# Task statement
Every entry that follows should be repeated exactly; drop the images.
START Record set
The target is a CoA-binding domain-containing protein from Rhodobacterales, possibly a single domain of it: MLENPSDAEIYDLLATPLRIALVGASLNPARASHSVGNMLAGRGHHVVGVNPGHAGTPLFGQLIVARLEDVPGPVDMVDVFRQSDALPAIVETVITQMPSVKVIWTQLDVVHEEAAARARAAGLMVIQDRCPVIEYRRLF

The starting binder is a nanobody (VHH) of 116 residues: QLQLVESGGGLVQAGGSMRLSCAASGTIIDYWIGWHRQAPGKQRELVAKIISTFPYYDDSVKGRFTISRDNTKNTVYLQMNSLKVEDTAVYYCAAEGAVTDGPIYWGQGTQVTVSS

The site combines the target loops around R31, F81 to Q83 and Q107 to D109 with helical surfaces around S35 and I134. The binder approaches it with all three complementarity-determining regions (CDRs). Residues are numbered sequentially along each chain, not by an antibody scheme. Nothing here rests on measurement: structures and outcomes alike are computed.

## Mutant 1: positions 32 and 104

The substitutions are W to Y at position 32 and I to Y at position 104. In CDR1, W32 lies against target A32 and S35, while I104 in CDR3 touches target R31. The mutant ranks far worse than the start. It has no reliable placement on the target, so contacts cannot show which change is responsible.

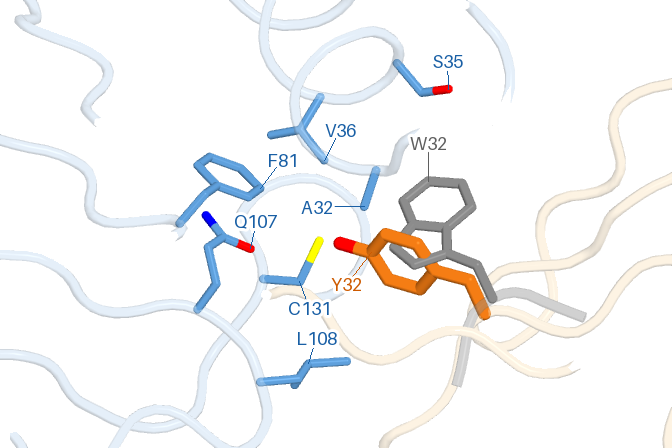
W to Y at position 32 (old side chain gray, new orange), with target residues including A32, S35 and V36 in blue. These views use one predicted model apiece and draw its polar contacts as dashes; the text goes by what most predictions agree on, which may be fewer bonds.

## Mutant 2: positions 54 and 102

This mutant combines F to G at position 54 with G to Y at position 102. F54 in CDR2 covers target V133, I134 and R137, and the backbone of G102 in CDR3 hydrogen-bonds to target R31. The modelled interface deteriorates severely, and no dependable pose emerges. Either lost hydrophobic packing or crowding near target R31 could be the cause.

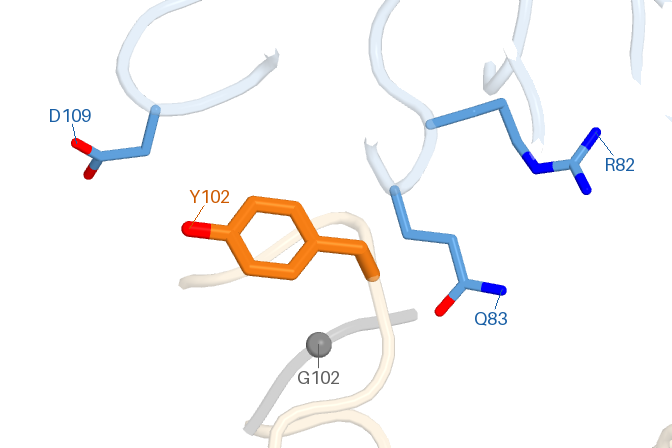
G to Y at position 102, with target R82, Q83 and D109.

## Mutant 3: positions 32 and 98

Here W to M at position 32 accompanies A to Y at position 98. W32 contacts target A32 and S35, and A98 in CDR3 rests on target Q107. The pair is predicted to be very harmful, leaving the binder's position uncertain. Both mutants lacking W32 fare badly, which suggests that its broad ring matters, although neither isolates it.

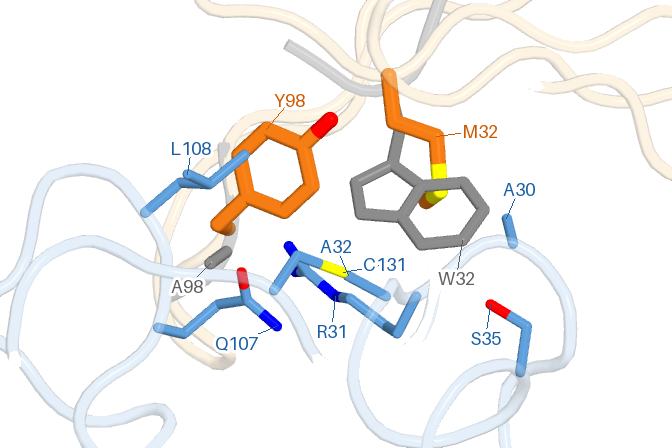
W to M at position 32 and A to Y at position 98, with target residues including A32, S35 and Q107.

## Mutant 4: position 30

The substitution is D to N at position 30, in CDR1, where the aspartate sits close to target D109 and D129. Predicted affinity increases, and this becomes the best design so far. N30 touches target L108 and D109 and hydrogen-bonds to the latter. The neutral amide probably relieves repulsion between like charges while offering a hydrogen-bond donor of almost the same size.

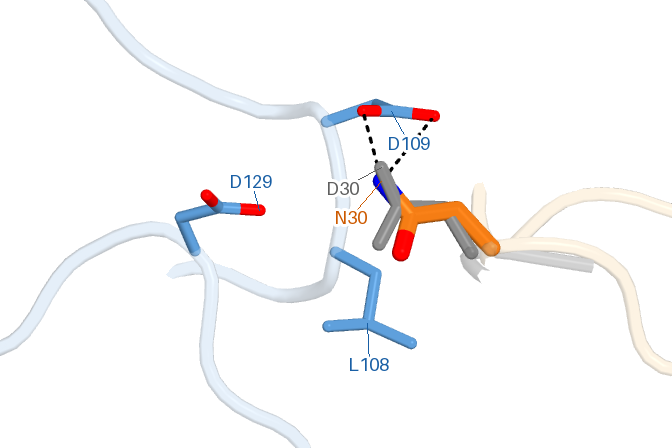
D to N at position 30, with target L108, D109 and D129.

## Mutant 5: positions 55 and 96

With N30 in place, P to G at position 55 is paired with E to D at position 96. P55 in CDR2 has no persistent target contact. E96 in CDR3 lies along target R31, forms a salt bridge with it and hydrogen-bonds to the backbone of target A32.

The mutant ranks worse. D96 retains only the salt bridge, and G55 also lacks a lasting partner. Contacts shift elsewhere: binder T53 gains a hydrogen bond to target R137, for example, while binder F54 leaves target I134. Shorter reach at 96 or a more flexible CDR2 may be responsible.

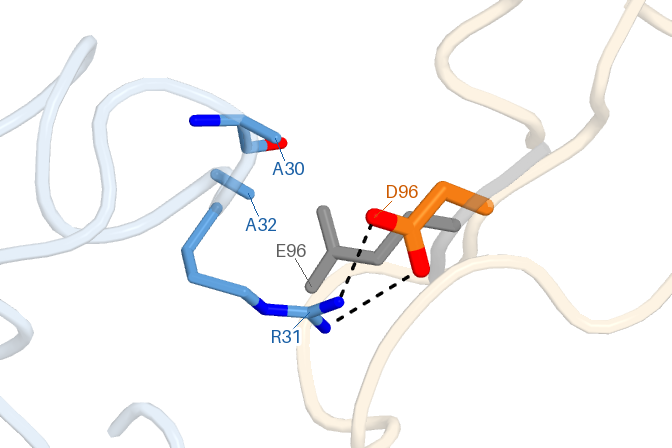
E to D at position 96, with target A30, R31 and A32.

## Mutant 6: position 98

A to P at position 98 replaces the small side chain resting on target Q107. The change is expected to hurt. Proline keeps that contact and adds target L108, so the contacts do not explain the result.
END Record set
# Solution to the problem
The target is a CoA-binding domain-containing protein from Rhodobacterales, possibly a single domain of it: MLENPSDAEIYDLLATPLRIALVGASLNPARASHSVGNMLAGRGHHVVGVNPGHAGTPLFGQLIVARLEDVPGPVDMVDVFRQSDALPAIVETVITQMPSVKVIWTQLDVVHEEAAARARAAGLMVIQDRCPVIEYRRLF

The starting binder is a nanobody (VHH) of 116 residues: QLQLVESGGGLVQAGGSMRLSCAASGTIIDYWIGWHRQAPGKQRELVAKIISTFPYYDDSVKGRFTISRDNTKNTVYLQMNSLKVEDTAVYYCAAEGAVTDGPIYWGQGTQVTVSS

The site combines the target loops around R31, F81 to Q83 and Q107 to D109 with helical surfaces around S35 and I134. The binder approaches it with all three complementarity-determining regions (CDRs). Residues are numbered sequentially along each chain, not by an antibody scheme. Nothing here rests on measurement: structures and outcomes alike are computed.

## Mutant 1: positions 32 and 104

The substitutions are W to Y at position 32 and I to Y at position 104. In CDR1, W32 lies against target A32 and S35, while I104 in CDR3 touches target R31. The mutant ranks far worse than the start. It has no reliable placement on the target, so contacts cannot show which change is responsible.

W to Y at position 32 (old side chain gray, new orange), with target residues including A32, S35 and V36 in blue. These views use one predicted model apiece and draw its polar contacts as dashes; the text goes by what most predictions agree on, which may be fewer bonds.

## Mutant 2: positions 54 and 102

This mutant combines F to G at position 54 with G to Y at position 102. F54 in CDR2 covers target V133, I134 and R137, and the backbone of G102 in CDR3 hydrogen-bonds to target R31. The modelled interface deteriorates severely, and no dependable pose emerges. Either lost hydrophobic packing or crowding near target R31 could be the cause.

G to Y at position 102, with target R82, Q83 and D109.

## Mutant 3: positions 32 and 98

Here W to M at position 32 accompanies A to Y at position 98. W32 contacts target A32 and S35, and A98 in CDR3 rests on target Q107. The pair is predicted to be very harmful, leaving the binder's position uncertain. Both mutants lacking W32 fare badly, which suggests that its broad ring matters, although neither isolates it.

W to M at position 32 and A to Y at position 98, with target residues including A32, S35 and Q107.

## Mutant 4: position 30

The substitution is D to N at position 30, in CDR1, where the aspartate sits close to target D109 and D129. Predicted affinity increases, and this becomes the best design so far. N30 touches target L108 and D109 and hydrogen-bonds to the latter. The neutral amide probably relieves repulsion between like charges while offering a hydrogen-bond donor of almost the same size.

D to N at position 30, with target L108, D109 and D129.

## Mutant 5: positions 55 and 96

With N30 in place, P to G at position 55 is paired with E to D at position 96. P55 in CDR2 has no persistent target contact. E96 in CDR3 lies along target R31, forms a salt bridge with it and hydrogen-bonds to the backbone of target A32.

The mutant ranks worse. D96 retains only the salt bridge, and G55 also lacks a lasting partner. Contacts shift elsewhere: binder T53 gains a hydrogen bond to target R137, for example, while binder F54 leaves target I134. Shorter reach at 96 or a more flexible CDR2 may be responsible.

E to D at position 96, with target A30, R31 and A32.

## Mutant 6: position 98

A to P at position 98 replaces the small side chain resting on target Q107. The change is expected to hurt. Proline keeps that contact and adds target L108, so the contacts do not explain the result.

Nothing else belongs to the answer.